Data records
-- -- --
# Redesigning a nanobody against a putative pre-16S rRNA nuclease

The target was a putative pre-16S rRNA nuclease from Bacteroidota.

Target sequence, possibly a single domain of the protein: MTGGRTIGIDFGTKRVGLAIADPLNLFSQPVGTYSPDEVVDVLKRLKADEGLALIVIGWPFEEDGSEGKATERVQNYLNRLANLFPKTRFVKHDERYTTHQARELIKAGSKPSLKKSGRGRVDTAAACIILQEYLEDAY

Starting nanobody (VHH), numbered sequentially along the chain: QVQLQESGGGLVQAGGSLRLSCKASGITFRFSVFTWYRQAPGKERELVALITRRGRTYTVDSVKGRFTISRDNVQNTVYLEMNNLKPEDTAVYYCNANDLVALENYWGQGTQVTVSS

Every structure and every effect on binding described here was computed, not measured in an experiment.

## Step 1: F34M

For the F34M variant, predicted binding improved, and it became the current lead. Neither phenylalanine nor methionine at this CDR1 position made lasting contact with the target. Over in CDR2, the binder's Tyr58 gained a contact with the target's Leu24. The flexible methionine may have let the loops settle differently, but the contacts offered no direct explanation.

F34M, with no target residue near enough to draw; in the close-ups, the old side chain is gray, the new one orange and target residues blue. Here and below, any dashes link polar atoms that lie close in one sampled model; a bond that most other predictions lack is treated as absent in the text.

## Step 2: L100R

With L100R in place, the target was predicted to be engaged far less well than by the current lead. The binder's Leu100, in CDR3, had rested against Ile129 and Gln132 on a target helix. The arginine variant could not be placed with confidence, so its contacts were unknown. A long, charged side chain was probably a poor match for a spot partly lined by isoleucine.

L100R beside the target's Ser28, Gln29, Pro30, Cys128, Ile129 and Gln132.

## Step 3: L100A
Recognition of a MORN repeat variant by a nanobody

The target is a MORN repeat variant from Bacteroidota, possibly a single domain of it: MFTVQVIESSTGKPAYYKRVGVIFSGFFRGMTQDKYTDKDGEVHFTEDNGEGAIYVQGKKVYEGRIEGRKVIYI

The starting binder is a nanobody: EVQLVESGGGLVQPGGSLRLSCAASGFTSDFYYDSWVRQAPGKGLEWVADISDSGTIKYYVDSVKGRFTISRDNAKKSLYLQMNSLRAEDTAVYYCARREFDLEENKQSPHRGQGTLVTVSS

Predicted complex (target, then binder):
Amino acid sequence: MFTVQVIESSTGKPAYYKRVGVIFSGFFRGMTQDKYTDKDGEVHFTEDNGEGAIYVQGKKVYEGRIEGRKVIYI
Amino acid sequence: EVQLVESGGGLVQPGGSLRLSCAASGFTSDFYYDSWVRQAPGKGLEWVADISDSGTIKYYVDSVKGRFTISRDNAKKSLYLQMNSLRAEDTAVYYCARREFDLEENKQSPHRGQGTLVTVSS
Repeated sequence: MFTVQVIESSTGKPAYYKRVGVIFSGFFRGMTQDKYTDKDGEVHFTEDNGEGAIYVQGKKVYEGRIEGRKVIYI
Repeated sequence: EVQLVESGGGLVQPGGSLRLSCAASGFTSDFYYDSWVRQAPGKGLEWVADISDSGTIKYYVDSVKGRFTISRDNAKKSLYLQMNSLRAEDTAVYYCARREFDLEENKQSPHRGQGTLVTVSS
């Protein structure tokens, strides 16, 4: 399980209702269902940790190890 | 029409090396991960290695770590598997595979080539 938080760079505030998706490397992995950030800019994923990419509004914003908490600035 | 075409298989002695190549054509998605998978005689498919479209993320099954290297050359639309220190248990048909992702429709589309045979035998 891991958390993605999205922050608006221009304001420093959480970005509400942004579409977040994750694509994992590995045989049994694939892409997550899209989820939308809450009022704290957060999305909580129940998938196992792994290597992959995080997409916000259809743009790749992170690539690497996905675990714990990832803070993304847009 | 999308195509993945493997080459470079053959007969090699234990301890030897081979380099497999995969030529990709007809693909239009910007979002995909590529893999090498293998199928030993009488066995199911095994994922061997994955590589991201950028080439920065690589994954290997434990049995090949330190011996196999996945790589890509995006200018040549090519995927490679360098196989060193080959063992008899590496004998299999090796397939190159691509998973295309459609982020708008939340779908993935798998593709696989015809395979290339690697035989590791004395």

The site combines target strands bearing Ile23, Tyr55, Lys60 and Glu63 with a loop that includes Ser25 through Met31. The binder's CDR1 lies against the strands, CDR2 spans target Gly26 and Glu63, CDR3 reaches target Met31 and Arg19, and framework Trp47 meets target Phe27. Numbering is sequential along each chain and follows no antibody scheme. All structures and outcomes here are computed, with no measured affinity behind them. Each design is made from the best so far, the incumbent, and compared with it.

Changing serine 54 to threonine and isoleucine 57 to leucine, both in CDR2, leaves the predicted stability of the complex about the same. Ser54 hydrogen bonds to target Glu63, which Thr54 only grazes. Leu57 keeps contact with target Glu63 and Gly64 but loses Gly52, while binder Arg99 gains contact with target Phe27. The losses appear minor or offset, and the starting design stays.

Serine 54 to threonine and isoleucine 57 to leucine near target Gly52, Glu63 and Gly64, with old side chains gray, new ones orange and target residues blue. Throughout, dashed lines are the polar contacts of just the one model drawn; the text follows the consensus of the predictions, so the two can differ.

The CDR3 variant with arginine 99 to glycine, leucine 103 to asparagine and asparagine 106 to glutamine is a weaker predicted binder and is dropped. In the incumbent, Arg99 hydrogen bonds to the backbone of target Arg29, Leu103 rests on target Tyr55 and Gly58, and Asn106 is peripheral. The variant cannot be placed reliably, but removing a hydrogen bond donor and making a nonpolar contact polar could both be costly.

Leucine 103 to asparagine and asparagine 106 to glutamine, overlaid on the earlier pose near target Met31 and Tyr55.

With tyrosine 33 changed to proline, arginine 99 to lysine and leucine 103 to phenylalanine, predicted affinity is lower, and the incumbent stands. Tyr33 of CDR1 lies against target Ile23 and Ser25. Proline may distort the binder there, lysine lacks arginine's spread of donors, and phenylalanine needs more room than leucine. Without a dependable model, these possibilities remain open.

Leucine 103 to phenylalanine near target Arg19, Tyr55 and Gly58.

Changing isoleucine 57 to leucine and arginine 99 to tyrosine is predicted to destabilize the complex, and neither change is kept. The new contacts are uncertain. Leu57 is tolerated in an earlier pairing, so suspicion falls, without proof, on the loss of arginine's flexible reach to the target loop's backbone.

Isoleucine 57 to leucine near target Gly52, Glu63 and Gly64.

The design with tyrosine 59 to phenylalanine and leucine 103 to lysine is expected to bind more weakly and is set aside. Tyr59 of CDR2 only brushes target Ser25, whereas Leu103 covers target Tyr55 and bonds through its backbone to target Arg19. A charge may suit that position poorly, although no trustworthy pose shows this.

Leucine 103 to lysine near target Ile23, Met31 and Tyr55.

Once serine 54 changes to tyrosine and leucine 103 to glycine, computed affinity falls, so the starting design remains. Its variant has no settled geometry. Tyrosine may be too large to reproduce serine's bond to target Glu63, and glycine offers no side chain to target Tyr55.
-- -- --
Task item:
Transcribe the records above exactly, beginning at the line that contains "With tyrosine 33" and ending with the line that contains "Isoleucine 57 to leucine near target Gly52, Glu63 and Gly64.", both included, and nothing else.

Answer to this problem:
With tyrosine 33 changed to proline, arginine 99 to lysine and leucine 103 to phenylalanine, predicted affinity is lower, and the incumbent stands. Tyr33 of CDR1 lies against target Ile23 and Ser25. Proline may distort the binder there, lysine lacks arginine's spread of donors, and phenylalanine needs more room than leucine. Without a dependable model, these possibilities remain open.

Leucine 103 to phenylalanine near target Arg19, Tyr55 and Gly58.

Changing isoleucine 57 to leucine and arginine 99 to tyrosine is predicted to destabilize the complex, and neither change is kept. The new contacts are uncertain. Leu57 is tolerated in an earlier pairing, so suspicion falls, without proof, on the loss of arginine's flexible reach to the target loop's backbone.

Isoleucine 57 to leucine near target Gly52, Glu63 and Gly64.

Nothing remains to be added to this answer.